In the material below, some lines carry "shown". Copy each such line.
::::::::
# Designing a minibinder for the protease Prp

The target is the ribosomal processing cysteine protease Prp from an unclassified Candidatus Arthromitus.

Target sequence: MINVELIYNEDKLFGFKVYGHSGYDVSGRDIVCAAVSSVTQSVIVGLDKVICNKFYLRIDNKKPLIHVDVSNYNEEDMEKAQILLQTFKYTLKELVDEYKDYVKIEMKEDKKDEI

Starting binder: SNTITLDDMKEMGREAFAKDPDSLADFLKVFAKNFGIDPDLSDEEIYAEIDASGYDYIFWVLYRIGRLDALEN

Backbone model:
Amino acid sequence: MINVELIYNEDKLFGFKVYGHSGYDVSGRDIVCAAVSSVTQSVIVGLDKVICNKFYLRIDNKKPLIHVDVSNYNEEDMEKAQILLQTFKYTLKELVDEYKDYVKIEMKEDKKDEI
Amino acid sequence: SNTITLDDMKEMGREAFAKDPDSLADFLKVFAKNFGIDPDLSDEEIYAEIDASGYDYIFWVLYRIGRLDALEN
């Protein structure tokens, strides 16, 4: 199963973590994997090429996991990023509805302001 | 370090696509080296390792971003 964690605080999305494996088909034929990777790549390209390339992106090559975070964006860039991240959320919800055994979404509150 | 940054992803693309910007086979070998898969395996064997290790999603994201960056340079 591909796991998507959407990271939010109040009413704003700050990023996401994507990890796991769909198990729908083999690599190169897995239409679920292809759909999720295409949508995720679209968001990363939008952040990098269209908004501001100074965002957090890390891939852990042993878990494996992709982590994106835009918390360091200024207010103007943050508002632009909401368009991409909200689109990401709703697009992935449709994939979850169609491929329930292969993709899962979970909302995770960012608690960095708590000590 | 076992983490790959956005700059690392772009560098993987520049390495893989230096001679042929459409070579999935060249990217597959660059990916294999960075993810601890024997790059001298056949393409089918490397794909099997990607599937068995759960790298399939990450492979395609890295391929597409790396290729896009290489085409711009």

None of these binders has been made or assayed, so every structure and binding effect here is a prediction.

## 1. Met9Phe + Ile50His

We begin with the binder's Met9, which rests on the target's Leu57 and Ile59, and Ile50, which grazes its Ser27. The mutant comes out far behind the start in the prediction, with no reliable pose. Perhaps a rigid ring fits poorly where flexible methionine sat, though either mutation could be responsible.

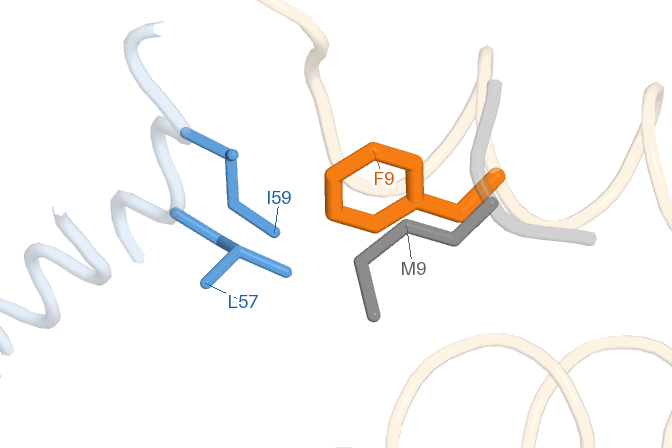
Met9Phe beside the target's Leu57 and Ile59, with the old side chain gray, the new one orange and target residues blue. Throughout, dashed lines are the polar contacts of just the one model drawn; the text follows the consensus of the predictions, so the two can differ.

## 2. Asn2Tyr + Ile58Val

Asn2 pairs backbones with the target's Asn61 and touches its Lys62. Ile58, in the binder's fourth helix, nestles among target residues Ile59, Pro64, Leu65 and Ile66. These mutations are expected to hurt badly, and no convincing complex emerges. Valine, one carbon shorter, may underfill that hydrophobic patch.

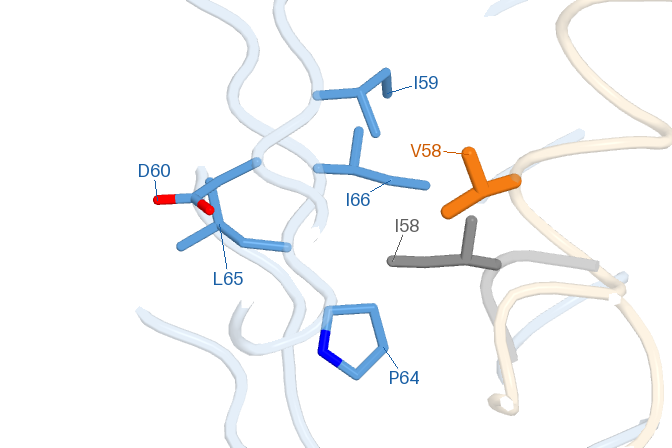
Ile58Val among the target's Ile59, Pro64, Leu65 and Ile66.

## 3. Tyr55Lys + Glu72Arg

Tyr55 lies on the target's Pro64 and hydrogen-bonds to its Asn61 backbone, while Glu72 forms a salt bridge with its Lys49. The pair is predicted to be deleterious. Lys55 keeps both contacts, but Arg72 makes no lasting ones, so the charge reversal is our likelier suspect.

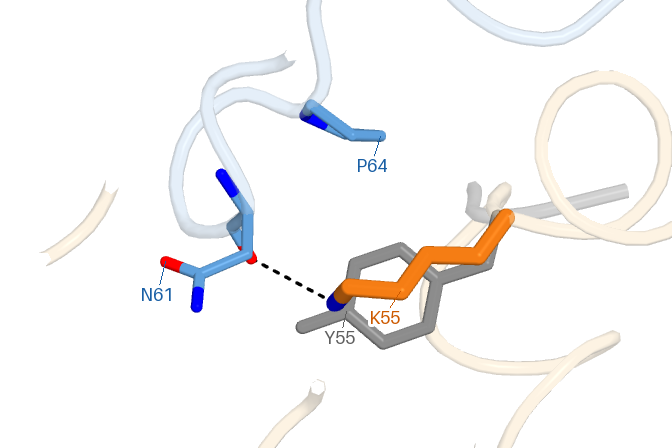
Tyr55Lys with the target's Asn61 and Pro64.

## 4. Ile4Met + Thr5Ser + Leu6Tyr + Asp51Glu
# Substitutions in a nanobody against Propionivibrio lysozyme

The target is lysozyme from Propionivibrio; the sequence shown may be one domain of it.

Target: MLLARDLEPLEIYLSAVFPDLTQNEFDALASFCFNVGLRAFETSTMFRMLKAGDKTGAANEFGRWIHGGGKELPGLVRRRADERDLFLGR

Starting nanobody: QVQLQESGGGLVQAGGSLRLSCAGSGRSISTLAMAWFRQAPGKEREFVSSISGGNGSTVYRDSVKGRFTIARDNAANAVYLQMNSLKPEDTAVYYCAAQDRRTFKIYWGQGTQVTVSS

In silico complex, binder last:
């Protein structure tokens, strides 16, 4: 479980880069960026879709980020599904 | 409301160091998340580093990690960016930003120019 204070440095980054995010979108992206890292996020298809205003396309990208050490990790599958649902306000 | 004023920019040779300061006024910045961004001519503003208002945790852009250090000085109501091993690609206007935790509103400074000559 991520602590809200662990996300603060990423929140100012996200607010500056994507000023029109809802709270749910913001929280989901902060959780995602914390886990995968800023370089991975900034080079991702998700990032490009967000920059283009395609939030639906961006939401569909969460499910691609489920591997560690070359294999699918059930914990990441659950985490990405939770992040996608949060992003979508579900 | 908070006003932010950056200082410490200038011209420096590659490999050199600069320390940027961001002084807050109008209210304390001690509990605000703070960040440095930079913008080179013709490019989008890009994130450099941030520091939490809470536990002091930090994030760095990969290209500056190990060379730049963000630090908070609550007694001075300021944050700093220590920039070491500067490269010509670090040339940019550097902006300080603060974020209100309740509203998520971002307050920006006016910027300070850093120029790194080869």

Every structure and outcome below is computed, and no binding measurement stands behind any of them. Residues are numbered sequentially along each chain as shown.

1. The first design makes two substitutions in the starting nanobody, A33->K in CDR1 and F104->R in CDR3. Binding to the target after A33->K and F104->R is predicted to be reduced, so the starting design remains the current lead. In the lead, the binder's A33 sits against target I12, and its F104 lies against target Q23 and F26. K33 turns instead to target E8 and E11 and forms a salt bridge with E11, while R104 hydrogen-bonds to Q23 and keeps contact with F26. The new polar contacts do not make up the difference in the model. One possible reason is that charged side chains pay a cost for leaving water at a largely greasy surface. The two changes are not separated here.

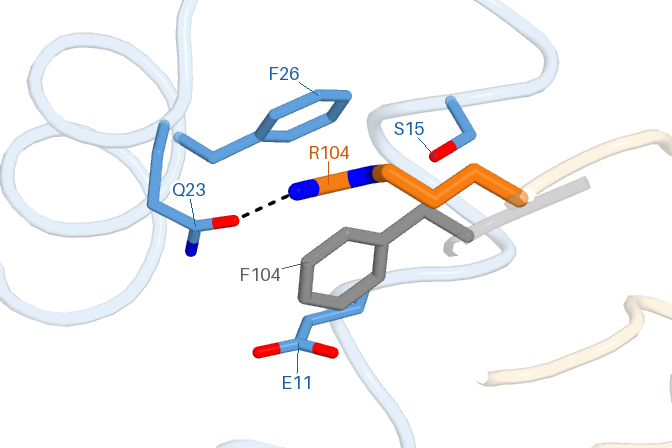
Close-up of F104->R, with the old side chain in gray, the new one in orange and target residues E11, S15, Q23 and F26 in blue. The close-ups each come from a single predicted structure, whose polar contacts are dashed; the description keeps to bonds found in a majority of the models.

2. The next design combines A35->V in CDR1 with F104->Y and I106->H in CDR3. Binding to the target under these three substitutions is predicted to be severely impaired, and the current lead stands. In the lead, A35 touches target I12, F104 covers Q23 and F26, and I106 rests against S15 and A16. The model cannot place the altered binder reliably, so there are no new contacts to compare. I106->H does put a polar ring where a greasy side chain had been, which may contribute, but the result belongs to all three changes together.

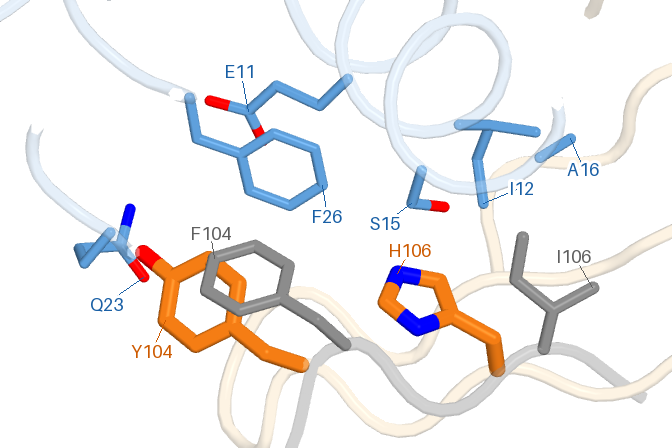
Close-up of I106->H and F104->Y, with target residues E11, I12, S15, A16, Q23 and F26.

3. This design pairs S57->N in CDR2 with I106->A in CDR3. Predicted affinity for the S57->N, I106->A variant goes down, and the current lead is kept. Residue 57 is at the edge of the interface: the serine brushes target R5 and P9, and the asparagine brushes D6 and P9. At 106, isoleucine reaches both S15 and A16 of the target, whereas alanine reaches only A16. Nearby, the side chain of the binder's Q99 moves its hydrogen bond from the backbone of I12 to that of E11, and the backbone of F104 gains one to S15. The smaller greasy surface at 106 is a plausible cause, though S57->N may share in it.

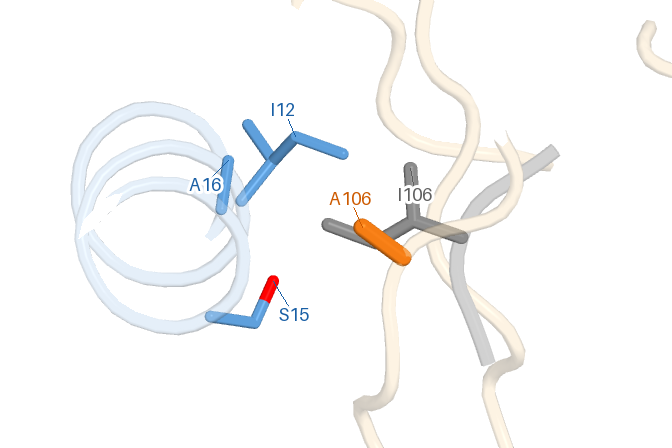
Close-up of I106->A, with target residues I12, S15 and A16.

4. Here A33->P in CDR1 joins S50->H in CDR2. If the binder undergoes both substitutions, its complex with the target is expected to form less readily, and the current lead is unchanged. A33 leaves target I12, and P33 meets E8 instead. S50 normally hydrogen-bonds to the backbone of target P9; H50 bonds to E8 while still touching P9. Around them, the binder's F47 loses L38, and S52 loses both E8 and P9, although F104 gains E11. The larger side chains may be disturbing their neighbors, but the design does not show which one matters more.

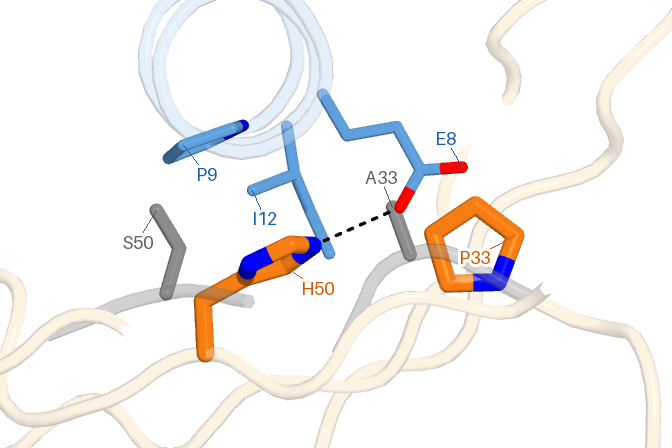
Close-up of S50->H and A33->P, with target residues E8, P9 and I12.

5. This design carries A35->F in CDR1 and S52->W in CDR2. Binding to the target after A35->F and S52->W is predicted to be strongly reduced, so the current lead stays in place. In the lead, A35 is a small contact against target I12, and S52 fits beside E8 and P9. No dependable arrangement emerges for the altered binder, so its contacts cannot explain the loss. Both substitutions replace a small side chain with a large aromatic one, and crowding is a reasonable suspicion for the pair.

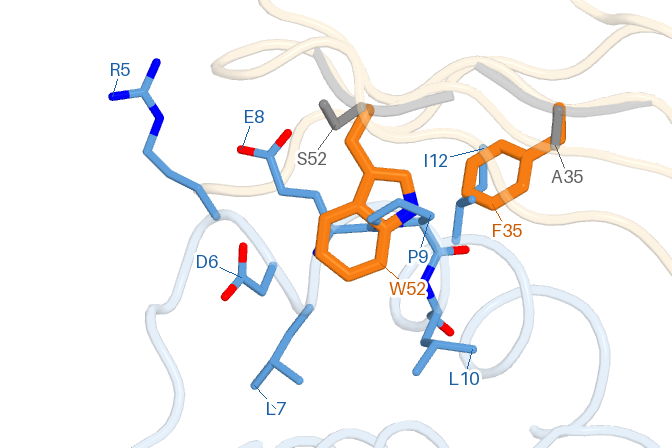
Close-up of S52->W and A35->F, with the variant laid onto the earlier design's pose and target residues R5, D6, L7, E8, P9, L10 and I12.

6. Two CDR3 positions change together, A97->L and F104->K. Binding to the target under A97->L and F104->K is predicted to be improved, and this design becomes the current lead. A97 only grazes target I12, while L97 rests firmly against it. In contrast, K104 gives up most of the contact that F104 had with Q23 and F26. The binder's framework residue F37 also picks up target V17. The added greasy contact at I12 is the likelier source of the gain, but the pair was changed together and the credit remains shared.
::::::::
§ **Result of this exercise**:
The target is lysozyme from Propionivibrio; the sequence shown may be one domain of it.
Every structure and outcome below is computed, and no binding measurement stands behind any of them. Residues are numbered sequentially along each chain as shown.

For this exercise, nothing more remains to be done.